The library has a large central space for community gathering and a large, a glass-enclosed community room for events and programs and two meeting rooms for small group work. It features a large reading room, a YOUmedia digital media space for teens, an expanded community room, children's reading room, meeting space for community use, state of the art technology, Wi-Fi, and self-check out stations.
The branch includes one of the first early literacy and learning spaces in the city, designed for children ages 0-5, including content and programming that focus on the five early learning skills – Talk, Sing, Read, Write and Play – and will incorporate STEM learning into the space. Branch programs will include family story times and book clubs, learning games and Duplos, and STEM-based programming. Children of all ages will have access to CPL’s Teacher in the Library homework help program.
The new enclosed teen digital learning center will include a 3D printer, vinyl and laser cutters, recording equipment and studio space for teens to create and design. The YOUmedia programs also connect teens with skilled mentors to inspire collaboration and career exploration. Teens will be offered a variety of STEM-based and financial literacy programs.
Chinatown residents will enjoy a new $350,000 opening day collection that includes materials in English and Chinese for all ages. This location also includes a Chinese Heritage Collection. The Chinatown Branch will offer information and referral services for New Americans. There will be adult book discussions, ethnic heritage celebrations, financial planning seminars, and CyberNavigator services to help adults with digital skills.
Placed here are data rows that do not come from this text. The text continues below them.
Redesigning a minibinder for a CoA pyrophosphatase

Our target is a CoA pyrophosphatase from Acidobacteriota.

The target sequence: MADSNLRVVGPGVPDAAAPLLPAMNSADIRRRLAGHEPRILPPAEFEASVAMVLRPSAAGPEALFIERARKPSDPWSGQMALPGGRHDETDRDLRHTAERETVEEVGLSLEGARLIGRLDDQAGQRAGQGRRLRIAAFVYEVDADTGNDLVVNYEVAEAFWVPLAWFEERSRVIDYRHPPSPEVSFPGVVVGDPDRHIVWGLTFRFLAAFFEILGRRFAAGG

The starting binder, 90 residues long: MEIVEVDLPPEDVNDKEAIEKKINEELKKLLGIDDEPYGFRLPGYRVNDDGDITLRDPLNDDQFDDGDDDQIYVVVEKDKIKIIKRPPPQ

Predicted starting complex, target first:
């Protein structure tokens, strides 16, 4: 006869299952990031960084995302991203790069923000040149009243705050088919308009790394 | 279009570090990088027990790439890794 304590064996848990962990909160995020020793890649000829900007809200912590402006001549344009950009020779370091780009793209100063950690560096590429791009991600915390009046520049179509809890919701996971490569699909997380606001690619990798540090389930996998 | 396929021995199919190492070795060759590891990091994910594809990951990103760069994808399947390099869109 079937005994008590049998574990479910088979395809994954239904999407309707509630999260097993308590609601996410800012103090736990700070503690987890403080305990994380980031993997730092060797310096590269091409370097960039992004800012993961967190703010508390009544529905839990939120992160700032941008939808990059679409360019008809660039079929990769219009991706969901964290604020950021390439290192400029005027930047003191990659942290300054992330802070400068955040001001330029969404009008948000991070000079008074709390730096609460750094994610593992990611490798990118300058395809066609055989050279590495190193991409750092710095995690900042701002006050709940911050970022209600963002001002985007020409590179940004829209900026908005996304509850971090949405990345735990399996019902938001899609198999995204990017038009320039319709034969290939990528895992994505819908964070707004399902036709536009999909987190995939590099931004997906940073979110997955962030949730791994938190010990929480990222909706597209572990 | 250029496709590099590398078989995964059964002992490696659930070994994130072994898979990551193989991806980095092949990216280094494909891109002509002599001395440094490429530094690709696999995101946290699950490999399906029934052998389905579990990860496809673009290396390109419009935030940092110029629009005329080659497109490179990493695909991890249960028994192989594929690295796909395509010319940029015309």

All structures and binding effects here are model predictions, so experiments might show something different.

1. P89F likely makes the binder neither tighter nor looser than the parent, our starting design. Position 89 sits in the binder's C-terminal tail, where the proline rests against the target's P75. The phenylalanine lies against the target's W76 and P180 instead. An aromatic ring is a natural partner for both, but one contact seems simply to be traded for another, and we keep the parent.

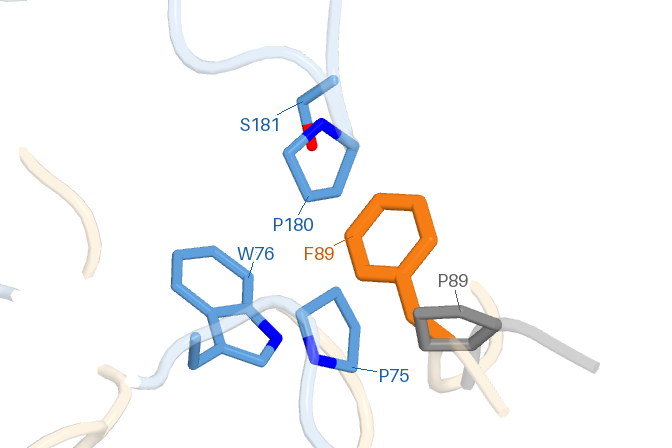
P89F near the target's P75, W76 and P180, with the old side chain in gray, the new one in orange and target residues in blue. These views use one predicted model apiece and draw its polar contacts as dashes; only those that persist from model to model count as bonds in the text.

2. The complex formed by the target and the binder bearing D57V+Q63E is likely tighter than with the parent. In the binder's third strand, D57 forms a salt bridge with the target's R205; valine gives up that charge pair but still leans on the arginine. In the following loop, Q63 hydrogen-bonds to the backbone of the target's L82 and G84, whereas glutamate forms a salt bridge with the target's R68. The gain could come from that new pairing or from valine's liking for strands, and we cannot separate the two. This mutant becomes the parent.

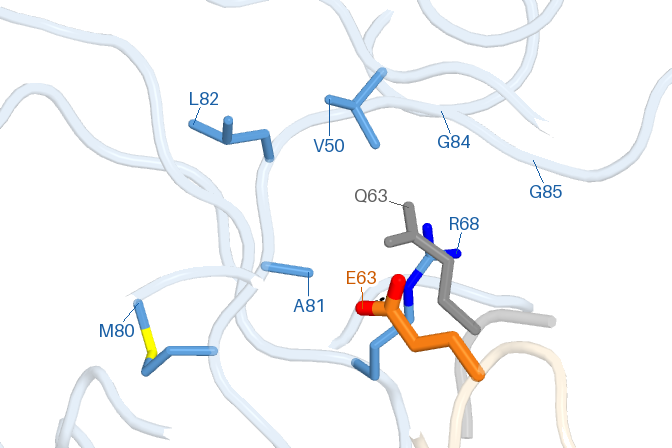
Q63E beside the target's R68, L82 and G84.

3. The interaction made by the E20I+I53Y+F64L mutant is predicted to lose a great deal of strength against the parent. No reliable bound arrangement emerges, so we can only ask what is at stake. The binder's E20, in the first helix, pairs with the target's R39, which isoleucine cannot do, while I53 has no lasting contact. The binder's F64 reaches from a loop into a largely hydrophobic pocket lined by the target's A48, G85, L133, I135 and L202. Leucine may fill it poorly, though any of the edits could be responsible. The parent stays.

The Chicago Public Library Foundation provides private support in order to grow innovative library programs like Teacher in the Library, YOUmedia labs for teens, and digital skills training for adults through the CyberNavigator program. They empower kids and adults to engage in Library programming year round by funding the award-winning Summer Learning Challenge and One Book, One Chicago. Their private support enables the Library to leverage their public funding to provide world class programs and services to our Chicago communities.